SOA is a distributed architecture so the lower rows of the 'Network' column takes on increased significance compared with traditional software development approaches. There is more flexibility about where you do your processing. This needs to be built into your Distributed System Architecture.

Business logistics (and particularly whether you are dealing with agencies external to the organisation) will impact your applications architecture. There is a stronger linkage from Application Architecture to Distributed System Architecture because SOA is an enabling technology. It enables you to distribute processing, to look at load balancing and to look at interfaces with other agencies. There is therefore a strong influence on distributed architecture increasing the importance of good architecture in this space.

As with the other columns the influence downward is strong. Your Technology Architecture and Network Architecture needs to be built to cope with the new Distributed Systems Architecture.

Human interface architecture in the 'People' column may change to suit SOA but it does not have to.
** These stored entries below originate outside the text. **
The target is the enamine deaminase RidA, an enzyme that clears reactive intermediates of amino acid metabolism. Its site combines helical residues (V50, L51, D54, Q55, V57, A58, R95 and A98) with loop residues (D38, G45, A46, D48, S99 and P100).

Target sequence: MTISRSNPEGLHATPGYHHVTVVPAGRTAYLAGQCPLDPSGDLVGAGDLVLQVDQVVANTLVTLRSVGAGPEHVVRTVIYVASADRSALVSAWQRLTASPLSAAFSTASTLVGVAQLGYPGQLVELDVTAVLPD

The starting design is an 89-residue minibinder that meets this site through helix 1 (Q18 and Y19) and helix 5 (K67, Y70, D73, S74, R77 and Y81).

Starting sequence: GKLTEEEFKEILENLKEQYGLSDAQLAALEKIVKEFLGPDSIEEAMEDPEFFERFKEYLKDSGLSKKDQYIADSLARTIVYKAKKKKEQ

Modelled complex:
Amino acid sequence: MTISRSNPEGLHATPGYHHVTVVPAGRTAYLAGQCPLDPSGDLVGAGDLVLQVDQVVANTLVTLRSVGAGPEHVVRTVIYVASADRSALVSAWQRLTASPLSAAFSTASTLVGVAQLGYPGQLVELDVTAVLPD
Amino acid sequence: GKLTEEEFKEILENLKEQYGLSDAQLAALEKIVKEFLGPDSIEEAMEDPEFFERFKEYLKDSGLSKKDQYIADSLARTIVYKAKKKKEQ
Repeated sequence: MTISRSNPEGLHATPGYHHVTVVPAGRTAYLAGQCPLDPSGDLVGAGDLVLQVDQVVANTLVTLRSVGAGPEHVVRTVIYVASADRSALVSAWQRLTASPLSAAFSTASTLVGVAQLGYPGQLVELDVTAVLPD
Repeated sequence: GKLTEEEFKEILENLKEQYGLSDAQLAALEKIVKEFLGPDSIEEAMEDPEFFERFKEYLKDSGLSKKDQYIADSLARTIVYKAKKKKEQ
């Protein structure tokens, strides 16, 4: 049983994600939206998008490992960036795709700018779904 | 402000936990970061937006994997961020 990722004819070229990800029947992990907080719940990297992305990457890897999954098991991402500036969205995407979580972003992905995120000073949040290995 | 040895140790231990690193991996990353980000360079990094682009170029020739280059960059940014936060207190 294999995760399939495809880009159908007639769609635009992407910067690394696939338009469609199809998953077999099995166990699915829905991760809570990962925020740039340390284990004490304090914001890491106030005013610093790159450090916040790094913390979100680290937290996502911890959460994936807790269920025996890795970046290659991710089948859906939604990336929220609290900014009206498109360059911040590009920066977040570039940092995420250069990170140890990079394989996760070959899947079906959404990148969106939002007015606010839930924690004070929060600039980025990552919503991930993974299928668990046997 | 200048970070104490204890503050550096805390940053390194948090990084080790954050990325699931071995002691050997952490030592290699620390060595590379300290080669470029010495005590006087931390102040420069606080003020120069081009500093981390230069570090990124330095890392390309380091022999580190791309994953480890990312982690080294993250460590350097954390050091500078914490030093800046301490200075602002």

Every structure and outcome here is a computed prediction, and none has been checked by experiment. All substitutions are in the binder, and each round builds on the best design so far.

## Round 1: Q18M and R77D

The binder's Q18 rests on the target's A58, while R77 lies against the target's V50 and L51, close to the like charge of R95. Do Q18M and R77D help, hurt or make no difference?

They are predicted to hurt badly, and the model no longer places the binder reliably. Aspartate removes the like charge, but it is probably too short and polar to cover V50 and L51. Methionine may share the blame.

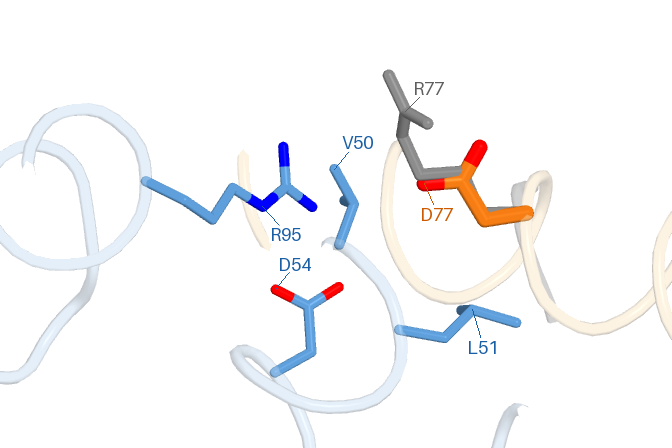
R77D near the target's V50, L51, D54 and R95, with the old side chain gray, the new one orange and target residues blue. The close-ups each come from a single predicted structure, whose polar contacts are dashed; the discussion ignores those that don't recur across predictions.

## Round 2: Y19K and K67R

Some interface technologies work better with SOA. Some ways of interacting with an application work better with SOA but if you want to drive it the other way by specifying your Human Interface Architecture first then this can also work.
Security Architecture gets its own arrow. It is not a logical progression from Presentation Architecture. You may have to do security differently under SOA. You may have to make better use of a standard infrastructure. You may have to use SOA security standards.

SOA for my organisation is business process driven although there is still some bottom up development resulting from services based on mainframe data entities. The focus on reuse and the question for what we already have available to reuse demands some bottom-up consideration.

To be SOA compliant your architecture needs to include:

  • Documented business processes,
  • Enough bottom-up analysis to reuse of existing services, and
  • Data modeling of web service interfaces.
This is in addition to SOA infrastructure and distributed models required the lower levels of your architecture. SOA is an Enterprise Architecture approach. You cannot have an effective SOA unless you have some level of Enterprise Architecture. If you focus on a single solution or application and do not look at the wider needs of the enterprise then you are going to miss the major benefits of SOA.

The business process focus and implications around reuse mean that the business needs to be aware of the SOA approach. It is a change to business practice that the SOA consortium is looking at in its Enterprise Architecture 2010 Working Group.